• **Dataset entries**
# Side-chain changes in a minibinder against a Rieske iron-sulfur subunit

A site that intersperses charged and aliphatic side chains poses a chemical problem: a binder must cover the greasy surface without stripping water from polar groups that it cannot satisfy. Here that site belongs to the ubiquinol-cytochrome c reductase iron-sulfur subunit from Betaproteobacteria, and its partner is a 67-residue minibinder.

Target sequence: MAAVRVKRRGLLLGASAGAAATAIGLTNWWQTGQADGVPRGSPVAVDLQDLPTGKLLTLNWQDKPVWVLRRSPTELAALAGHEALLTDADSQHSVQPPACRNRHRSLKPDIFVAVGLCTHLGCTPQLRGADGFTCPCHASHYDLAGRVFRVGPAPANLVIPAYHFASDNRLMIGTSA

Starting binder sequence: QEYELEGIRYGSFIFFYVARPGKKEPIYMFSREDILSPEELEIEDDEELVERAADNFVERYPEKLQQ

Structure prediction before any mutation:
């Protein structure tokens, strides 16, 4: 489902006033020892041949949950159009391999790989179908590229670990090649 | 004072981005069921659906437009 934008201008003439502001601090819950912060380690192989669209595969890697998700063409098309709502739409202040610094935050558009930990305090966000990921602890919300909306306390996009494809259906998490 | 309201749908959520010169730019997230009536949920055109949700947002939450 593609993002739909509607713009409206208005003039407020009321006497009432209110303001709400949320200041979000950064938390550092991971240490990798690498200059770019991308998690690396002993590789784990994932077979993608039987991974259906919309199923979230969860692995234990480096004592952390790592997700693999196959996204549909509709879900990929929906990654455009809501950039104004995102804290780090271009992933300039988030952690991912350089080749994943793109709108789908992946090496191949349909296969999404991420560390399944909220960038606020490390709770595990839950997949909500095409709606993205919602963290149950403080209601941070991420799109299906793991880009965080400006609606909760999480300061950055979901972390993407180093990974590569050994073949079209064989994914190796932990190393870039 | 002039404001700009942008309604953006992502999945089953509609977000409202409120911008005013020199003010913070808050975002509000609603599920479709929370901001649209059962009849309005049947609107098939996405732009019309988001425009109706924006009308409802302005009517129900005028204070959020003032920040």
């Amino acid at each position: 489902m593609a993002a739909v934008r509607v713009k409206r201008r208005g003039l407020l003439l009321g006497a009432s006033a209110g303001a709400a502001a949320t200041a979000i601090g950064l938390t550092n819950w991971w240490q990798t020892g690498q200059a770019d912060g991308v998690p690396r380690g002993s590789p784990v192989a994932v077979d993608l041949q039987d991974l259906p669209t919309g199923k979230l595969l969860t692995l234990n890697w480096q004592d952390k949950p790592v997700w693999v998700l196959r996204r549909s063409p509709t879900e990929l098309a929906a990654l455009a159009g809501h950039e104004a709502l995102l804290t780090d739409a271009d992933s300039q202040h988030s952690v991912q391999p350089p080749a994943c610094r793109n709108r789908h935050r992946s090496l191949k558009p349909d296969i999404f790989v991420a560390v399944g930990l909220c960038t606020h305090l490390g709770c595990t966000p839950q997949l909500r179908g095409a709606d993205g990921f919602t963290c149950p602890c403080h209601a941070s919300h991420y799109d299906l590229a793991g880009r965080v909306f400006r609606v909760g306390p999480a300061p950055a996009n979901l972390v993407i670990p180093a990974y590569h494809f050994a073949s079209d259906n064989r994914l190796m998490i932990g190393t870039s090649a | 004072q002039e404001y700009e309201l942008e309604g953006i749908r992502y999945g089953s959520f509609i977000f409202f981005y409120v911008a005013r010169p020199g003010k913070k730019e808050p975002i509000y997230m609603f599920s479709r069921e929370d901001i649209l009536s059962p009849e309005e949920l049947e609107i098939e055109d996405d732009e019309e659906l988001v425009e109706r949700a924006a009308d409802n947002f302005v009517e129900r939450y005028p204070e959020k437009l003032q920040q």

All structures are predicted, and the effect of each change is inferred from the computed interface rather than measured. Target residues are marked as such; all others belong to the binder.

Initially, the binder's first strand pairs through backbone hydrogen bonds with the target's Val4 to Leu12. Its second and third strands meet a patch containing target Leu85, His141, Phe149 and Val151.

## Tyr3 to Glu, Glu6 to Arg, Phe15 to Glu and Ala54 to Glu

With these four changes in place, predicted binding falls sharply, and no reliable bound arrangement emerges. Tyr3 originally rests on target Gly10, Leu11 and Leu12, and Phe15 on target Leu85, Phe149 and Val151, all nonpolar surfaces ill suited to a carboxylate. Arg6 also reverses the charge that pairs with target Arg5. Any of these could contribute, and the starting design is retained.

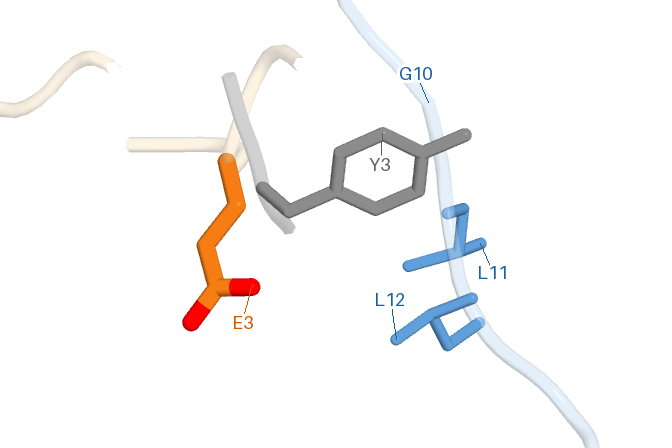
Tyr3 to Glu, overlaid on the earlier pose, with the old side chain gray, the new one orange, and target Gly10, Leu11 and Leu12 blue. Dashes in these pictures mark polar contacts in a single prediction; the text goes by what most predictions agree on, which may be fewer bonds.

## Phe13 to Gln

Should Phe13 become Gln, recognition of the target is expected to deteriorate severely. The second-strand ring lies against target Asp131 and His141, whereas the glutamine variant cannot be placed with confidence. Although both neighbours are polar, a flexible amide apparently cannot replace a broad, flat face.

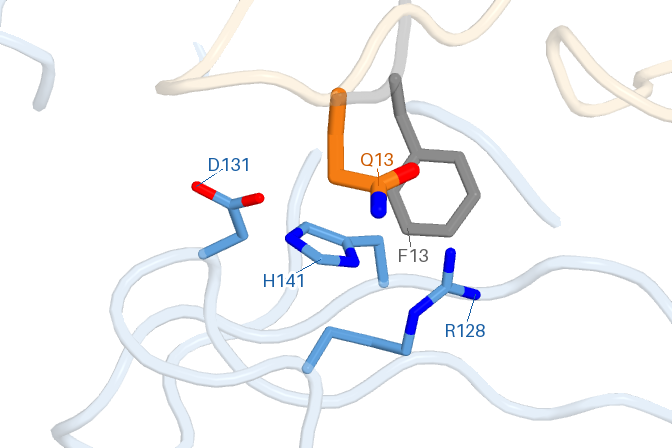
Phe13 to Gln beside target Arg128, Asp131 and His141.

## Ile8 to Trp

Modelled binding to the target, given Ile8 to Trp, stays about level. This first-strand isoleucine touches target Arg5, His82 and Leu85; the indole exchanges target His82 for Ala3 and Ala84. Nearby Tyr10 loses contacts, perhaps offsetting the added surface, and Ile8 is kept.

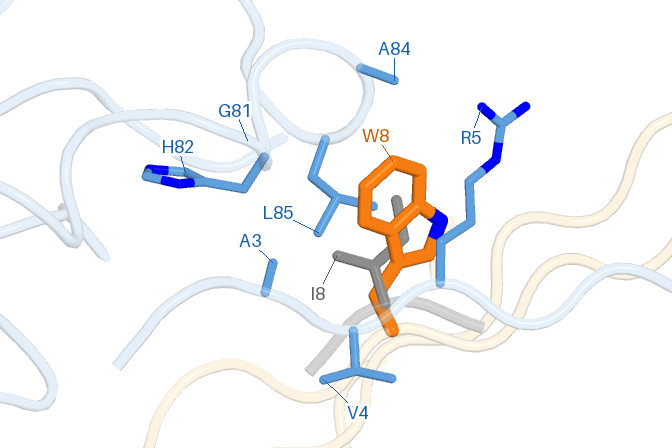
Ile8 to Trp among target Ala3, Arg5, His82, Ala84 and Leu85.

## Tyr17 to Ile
==
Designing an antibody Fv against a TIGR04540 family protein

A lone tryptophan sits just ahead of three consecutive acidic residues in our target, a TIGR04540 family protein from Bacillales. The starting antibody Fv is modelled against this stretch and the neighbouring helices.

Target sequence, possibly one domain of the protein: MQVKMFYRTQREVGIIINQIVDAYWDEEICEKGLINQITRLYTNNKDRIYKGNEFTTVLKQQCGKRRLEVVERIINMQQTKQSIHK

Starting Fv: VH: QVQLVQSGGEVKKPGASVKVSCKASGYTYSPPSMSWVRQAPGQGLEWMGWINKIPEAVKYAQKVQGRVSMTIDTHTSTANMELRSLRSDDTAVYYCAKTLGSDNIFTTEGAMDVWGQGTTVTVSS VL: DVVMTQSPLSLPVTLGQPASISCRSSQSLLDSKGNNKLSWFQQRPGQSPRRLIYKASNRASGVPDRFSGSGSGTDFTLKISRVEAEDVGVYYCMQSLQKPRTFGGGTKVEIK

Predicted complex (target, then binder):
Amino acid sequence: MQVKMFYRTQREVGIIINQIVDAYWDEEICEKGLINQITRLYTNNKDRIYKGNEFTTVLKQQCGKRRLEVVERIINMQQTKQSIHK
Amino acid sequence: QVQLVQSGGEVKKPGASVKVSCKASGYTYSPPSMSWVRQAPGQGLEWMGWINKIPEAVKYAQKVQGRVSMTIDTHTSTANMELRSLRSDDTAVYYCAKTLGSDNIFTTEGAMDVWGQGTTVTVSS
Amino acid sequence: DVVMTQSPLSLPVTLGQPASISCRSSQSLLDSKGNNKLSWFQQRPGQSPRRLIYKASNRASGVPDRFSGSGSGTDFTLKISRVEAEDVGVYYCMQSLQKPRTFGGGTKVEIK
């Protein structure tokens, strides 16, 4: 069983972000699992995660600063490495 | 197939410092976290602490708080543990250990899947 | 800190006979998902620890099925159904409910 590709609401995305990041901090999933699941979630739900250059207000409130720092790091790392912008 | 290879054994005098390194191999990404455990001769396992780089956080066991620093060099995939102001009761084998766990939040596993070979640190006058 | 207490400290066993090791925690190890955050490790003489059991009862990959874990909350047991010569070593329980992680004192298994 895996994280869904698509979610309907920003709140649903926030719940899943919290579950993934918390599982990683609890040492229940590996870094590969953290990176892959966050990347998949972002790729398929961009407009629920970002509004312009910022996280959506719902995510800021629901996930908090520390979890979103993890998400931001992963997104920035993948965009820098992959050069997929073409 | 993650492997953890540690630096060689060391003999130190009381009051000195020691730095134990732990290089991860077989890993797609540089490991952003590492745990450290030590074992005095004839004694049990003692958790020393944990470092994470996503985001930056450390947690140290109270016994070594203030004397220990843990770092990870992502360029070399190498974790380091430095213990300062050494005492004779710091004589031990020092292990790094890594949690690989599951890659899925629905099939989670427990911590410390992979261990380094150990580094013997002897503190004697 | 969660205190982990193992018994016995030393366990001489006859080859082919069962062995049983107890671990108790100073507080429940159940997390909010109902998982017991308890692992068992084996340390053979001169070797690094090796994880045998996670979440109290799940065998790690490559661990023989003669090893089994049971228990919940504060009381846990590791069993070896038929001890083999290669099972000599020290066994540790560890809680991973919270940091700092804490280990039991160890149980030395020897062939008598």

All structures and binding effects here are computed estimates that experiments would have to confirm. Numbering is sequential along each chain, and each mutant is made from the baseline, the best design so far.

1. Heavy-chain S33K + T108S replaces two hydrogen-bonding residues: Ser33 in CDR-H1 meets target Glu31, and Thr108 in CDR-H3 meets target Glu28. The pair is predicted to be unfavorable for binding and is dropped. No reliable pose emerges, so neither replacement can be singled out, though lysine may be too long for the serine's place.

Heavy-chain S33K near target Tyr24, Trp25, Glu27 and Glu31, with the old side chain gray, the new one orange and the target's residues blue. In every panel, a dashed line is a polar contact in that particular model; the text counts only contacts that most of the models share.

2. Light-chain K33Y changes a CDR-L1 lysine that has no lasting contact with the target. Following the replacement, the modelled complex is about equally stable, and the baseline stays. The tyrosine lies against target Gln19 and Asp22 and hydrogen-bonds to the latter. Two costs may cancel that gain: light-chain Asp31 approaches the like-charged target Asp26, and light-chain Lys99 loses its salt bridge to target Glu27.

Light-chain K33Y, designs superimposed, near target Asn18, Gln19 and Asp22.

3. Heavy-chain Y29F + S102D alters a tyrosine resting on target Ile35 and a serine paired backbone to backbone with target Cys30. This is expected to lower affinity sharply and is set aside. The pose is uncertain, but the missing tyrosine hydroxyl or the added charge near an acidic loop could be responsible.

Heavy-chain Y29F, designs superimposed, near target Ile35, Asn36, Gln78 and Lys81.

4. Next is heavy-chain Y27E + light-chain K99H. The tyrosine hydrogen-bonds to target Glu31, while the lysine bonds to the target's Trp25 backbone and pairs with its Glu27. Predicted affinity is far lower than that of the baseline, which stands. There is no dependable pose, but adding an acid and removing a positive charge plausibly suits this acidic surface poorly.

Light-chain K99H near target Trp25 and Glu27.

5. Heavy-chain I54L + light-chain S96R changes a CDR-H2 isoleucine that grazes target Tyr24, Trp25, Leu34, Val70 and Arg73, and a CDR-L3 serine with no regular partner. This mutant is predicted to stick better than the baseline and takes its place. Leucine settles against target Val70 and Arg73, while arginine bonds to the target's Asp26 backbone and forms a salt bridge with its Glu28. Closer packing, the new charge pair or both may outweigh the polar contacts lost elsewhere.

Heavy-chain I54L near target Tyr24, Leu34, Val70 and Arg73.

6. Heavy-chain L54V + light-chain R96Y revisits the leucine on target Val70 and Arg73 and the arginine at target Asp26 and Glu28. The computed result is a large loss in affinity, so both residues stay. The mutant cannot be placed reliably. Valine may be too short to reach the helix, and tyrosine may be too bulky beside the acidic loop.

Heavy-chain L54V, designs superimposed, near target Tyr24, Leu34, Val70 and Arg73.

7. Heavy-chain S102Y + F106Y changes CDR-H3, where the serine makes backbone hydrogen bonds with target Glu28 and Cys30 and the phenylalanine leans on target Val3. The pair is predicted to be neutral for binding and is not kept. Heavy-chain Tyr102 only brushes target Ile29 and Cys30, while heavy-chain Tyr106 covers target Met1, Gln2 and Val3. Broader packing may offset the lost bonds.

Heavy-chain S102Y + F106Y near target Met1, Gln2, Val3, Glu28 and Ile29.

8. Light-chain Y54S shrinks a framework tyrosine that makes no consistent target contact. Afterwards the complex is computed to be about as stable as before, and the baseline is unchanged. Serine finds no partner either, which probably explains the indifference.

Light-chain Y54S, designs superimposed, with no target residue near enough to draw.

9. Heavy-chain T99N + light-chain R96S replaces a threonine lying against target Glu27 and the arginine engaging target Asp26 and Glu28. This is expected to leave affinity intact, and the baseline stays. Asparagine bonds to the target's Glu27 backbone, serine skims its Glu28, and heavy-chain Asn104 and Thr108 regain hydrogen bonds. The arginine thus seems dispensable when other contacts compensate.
==
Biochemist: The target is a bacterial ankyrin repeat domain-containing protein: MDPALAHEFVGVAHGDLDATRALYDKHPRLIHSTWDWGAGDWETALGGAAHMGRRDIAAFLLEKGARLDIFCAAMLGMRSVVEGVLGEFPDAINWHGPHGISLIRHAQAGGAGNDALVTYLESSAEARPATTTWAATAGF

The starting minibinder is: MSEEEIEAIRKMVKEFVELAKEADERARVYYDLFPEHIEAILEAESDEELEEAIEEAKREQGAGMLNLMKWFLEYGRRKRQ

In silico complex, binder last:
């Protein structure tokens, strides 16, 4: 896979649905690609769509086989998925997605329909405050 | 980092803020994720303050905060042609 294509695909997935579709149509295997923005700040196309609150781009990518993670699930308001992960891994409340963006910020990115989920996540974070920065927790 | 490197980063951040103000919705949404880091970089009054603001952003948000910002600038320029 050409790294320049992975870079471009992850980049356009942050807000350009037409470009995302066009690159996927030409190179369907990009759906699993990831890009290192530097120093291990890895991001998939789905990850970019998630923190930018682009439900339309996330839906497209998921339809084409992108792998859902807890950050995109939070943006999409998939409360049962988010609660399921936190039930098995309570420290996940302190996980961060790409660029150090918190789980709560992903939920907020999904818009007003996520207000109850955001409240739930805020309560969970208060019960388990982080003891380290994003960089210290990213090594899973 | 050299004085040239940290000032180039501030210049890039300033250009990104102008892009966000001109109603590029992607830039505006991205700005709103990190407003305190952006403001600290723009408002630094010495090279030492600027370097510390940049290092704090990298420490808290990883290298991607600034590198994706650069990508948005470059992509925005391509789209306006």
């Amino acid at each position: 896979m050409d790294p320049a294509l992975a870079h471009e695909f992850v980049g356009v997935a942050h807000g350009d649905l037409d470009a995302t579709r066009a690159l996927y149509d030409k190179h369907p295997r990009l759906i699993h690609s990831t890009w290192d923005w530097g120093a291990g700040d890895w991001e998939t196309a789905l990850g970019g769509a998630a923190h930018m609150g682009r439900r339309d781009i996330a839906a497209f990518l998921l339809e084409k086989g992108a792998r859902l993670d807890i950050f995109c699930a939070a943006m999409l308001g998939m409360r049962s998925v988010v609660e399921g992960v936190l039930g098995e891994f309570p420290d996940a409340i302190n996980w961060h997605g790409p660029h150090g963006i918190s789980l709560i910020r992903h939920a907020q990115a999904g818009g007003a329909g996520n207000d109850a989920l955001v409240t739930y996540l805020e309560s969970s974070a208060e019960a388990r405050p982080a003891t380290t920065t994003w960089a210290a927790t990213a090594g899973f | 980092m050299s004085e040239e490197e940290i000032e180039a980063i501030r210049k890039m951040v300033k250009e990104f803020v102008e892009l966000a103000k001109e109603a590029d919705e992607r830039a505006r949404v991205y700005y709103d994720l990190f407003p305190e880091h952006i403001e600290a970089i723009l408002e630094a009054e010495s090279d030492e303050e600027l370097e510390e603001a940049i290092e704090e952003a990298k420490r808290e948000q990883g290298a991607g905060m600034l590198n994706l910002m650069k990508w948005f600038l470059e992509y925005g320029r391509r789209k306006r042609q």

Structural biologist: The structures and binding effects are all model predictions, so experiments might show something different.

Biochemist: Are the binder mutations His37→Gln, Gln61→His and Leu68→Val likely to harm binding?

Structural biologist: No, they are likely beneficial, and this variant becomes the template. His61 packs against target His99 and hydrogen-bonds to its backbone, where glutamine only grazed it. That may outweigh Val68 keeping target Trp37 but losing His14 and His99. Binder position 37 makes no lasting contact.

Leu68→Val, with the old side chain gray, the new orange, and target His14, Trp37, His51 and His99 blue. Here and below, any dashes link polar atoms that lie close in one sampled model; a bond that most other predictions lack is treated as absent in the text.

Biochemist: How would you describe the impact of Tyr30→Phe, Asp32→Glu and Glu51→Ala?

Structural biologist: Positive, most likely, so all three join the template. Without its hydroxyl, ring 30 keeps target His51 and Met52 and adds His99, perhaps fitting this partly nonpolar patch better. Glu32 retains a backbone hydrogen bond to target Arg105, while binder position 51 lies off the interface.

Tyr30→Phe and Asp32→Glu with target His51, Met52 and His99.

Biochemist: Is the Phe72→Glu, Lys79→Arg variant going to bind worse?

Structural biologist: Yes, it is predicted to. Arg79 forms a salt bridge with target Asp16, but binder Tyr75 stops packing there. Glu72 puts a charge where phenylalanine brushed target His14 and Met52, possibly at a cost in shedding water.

• **Task to carry out**
From the material above, set down exactly the lines starting at the one with "# Side-chain changes" and ending at the one with "Structure prediction before", end lines included.

• **Answer box**
# Side-chain changes in a minibinder against a Rieske iron-sulfur subunit

A site that intersperses charged and aliphatic side chains poses a chemical problem: a binder must cover the greasy surface without stripping water from polar groups that it cannot satisfy. Here that site belongs to the ubiquinol-cytochrome c reductase iron-sulfur subunit from Betaproteobacteria, and its partner is a 67-residue minibinder.

Target sequence: MAAVRVKRRGLLLGASAGAAATAIGLTNWWQTGQADGVPRGSPVAVDLQDLPTGKLLTLNWQDKPVWVLRRSPTELAALAGHEALLTDADSQHSVQPPACRNRHRSLKPDIFVAVGLCTHLGCTPQLRGADGFTCPCHASHYDLAGRVFRVGPAPANLVIPAYHFASDNRLMIGTSA

Starting binder sequence: QEYELEGIRYGSFIFFYVARPGKKEPIYMFSREDILSPEELEIEDDEELVERAADNFVERYPEKLQQ

Structure prediction before any mutation:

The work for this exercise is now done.